Je n’insiste pas. Il a prononcé le mot « abjuré » sur un ton tel qu’il me semble avoir été accusé de trahison à ma foi par un nonce apostolique. Un bûcher est prévu pour moi dans la cour ? Mais peut-être que cet échange théologique de haut niveau se résume à savoir si j’accepterai d’ingérer des rations de combat pouvant comporter du porc…
Pour finir, le lieutenant en vient à l’objet principal de notre entrevue. Il me demande dans quelle section je veux être versé. Je réponds que je désire passer mon permis poids lourd. Comme je suis nanti d’un diplôme bac+4, le lieutenant ne veut pas concevoir que je refuse de devenir un gradé. Je trouve un prétexte fumeux pour justifier mon choix.
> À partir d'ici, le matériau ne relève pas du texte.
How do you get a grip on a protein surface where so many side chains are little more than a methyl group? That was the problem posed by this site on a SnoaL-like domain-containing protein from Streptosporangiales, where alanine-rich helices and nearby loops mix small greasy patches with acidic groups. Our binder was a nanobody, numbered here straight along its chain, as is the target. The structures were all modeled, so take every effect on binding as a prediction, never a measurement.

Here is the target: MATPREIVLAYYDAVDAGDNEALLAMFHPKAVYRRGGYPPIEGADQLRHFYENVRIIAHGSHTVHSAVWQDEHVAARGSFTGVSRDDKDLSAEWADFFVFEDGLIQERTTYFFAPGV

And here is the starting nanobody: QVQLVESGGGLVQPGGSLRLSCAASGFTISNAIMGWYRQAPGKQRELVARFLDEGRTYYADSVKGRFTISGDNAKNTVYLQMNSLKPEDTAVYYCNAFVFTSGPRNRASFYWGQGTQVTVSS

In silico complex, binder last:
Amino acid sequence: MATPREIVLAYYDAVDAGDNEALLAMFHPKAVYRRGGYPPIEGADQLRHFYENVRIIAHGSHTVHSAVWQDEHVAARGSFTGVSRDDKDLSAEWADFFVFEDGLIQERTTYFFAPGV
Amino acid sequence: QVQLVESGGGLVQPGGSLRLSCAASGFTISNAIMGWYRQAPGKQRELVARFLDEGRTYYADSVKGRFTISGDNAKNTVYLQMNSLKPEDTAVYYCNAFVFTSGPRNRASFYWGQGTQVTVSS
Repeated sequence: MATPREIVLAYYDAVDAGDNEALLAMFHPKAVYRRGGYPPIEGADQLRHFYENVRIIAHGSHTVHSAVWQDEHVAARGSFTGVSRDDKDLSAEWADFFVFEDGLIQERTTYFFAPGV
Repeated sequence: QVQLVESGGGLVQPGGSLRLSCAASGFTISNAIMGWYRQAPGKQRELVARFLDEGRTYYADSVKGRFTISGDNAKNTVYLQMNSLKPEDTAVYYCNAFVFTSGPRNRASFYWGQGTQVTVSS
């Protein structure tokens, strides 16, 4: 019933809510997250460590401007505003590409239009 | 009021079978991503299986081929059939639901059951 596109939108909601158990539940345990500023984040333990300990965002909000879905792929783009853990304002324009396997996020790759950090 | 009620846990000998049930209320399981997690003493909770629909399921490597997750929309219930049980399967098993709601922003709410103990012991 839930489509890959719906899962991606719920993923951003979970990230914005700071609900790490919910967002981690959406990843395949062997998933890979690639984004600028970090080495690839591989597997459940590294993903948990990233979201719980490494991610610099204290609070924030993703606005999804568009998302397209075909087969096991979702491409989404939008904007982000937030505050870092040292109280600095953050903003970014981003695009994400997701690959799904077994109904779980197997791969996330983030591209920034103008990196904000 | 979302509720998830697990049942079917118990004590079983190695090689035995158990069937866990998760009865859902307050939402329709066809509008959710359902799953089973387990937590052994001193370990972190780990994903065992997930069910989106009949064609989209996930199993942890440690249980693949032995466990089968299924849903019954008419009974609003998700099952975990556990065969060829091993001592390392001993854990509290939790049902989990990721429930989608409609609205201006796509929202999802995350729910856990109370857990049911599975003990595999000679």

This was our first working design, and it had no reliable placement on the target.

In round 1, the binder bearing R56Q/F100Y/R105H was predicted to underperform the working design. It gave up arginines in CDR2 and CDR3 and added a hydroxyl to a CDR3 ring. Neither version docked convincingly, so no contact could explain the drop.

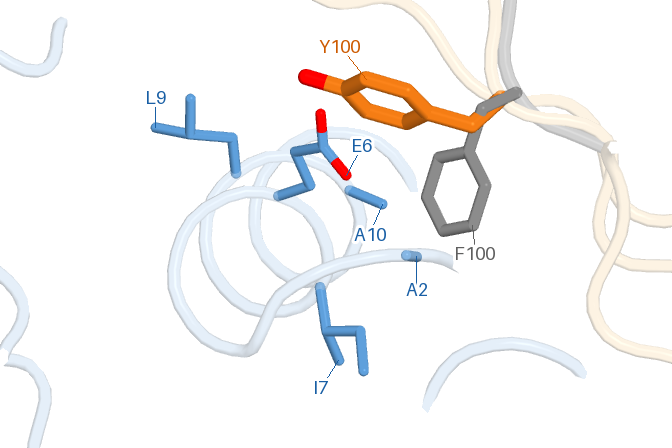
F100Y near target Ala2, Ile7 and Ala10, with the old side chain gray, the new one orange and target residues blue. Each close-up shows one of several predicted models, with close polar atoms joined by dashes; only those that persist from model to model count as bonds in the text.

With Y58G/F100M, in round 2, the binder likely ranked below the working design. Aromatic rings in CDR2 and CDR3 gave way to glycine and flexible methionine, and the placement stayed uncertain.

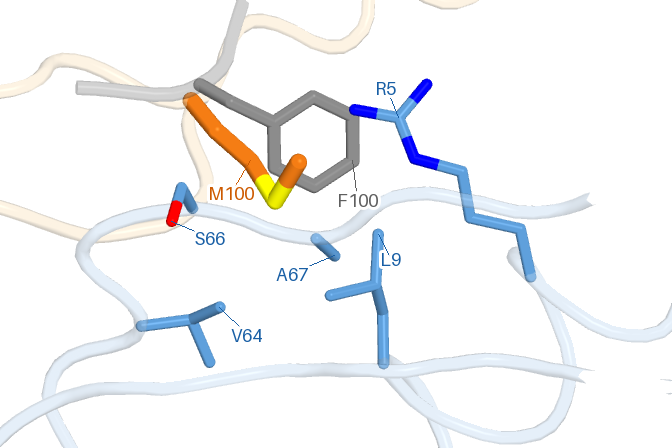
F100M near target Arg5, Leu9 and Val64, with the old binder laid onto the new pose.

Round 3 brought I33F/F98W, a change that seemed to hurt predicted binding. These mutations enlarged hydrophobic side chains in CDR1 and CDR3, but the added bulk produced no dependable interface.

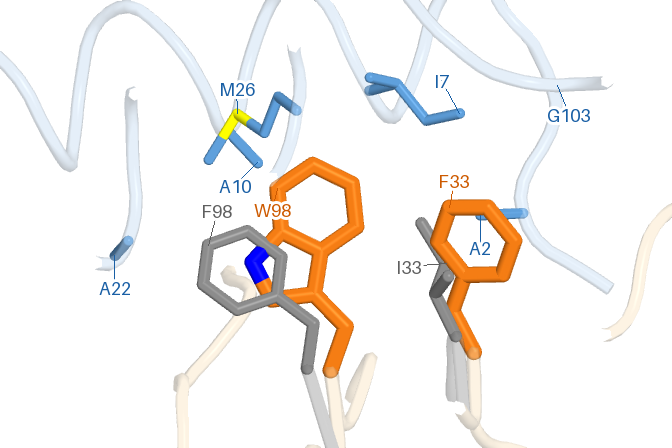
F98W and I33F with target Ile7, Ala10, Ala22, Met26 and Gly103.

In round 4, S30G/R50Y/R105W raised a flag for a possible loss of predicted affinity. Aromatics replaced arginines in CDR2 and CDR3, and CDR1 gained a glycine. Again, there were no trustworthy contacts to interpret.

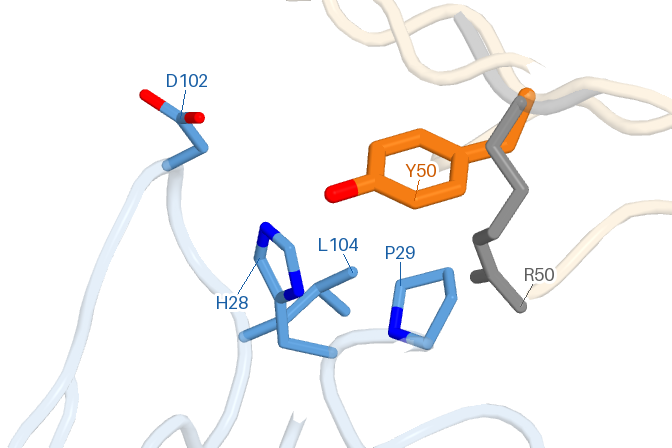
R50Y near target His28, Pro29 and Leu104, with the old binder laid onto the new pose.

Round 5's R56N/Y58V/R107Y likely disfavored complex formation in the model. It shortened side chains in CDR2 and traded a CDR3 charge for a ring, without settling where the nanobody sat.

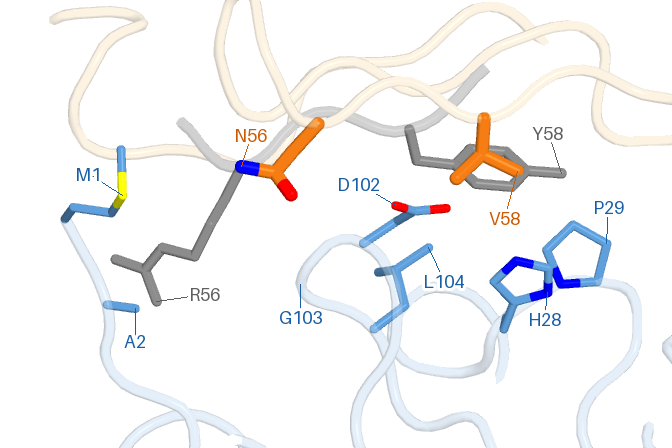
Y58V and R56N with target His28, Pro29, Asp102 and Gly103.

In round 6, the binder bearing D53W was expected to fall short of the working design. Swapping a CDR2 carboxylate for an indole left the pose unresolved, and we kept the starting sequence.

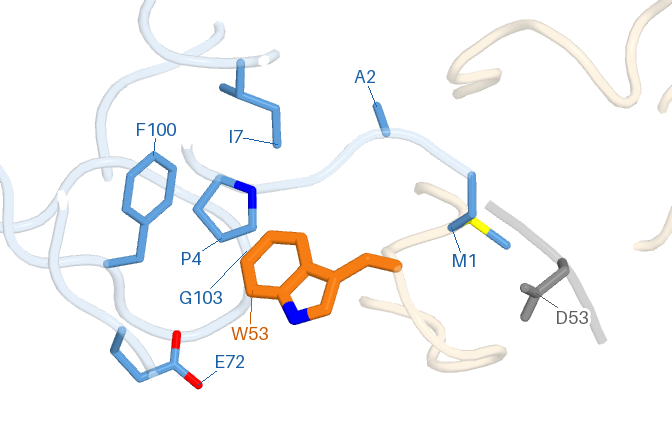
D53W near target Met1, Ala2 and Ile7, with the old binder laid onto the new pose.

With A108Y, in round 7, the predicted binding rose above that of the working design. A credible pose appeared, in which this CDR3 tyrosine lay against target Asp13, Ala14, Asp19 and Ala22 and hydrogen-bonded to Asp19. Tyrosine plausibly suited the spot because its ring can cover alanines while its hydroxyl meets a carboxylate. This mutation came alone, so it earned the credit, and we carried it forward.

Je commence à me perdre dans des explications absconses ; l’officier me coupe et m’invite à la concision, avec un léger sourire mais beaucoup d’autorité. C’est à ce moment que je sais à quel point l’armée a moins de goût pour les circonlocutions et les digressions que le monde universitaire. Même chez les officiers. En quelques mots, je donne au lieutenant une réponse totalement farfelue, mais dont la virile concision semble le satisfaire.
Cependant, l’officier m’indique que mon choix ne présage en rien de mon affectation, et qu’il se réserve le droit de m’imposer le PEG s’il le juge bon. Arborant un sourire qui m’exaspère, le lieutenant m’informe que je peux disposer. Après un salut, je m’exécute au petit bonheur, car à ce stade, nous sommes encore trop maladroits pour qu’il ait été jugé opportun de nous apprendre toutes les finesses du « demi-tour, droit ! ».
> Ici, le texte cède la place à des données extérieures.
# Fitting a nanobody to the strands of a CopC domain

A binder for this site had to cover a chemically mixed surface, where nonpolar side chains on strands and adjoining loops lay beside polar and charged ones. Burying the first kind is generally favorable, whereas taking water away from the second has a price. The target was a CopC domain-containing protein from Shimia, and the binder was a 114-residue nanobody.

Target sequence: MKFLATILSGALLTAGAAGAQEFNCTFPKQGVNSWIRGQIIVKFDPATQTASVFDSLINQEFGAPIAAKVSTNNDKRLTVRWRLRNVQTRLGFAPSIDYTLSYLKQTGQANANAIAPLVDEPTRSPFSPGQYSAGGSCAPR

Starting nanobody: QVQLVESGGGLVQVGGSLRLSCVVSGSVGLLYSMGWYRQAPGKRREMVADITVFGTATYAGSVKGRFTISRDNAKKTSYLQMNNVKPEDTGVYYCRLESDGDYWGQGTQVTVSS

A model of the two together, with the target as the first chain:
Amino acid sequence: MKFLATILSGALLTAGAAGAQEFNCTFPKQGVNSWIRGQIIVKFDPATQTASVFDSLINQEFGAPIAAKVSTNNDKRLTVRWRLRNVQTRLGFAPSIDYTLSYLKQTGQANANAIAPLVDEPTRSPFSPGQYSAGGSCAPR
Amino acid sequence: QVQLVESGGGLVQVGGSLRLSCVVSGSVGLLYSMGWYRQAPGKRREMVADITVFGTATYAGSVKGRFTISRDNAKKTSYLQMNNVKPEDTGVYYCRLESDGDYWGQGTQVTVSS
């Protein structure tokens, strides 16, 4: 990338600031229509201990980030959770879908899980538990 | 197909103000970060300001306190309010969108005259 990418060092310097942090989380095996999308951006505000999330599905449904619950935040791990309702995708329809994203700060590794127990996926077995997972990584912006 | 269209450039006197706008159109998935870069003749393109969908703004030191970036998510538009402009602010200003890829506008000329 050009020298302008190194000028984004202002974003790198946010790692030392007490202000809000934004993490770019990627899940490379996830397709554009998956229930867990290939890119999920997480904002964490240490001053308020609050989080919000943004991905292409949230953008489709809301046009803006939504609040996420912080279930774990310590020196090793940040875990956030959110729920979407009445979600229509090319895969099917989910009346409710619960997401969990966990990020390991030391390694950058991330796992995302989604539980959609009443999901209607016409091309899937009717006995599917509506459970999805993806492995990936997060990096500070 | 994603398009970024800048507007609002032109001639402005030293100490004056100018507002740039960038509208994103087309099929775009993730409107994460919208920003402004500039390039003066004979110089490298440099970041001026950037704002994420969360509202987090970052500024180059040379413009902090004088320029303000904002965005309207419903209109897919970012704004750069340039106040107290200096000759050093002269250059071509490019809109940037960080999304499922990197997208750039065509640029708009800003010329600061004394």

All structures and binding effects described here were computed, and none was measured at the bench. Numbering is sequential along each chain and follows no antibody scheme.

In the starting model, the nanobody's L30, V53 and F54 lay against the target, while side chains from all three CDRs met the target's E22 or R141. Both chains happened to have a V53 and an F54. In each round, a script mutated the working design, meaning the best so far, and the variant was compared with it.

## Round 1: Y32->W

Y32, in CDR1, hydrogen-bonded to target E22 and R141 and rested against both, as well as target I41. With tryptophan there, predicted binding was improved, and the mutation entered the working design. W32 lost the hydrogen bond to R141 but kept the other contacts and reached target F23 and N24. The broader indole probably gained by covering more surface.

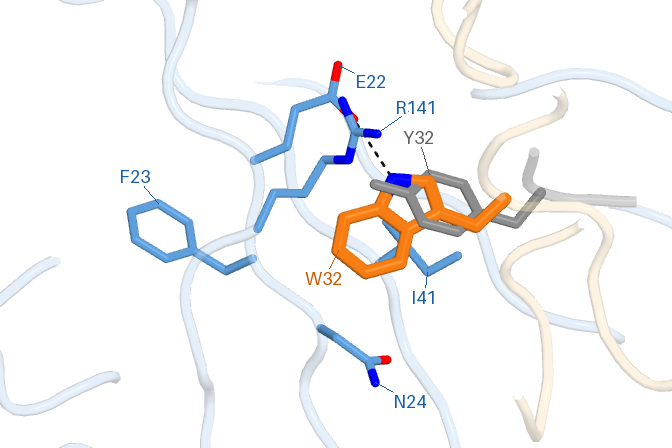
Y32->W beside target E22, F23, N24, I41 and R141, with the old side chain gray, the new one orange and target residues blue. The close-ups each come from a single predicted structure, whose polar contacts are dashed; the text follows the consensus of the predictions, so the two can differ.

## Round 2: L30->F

J’espère que mon vœu sera respecté, mais je n’y compte guère. Je rejoins un couloir orné de photographies représentant des chars soviétiques. Il y a aussi, encadré près du bureau du lieutenant, un texte du général McArthur. Cela parle de la jeunesse, le plus précieux des biens, et de la nécessité qu’il y a de le conserver jusqu’à la fin de ses jours. Lorsque j’ai fini de le lire, le dernier des appelés sort du bureau du lieutenant. Nous nous sourions.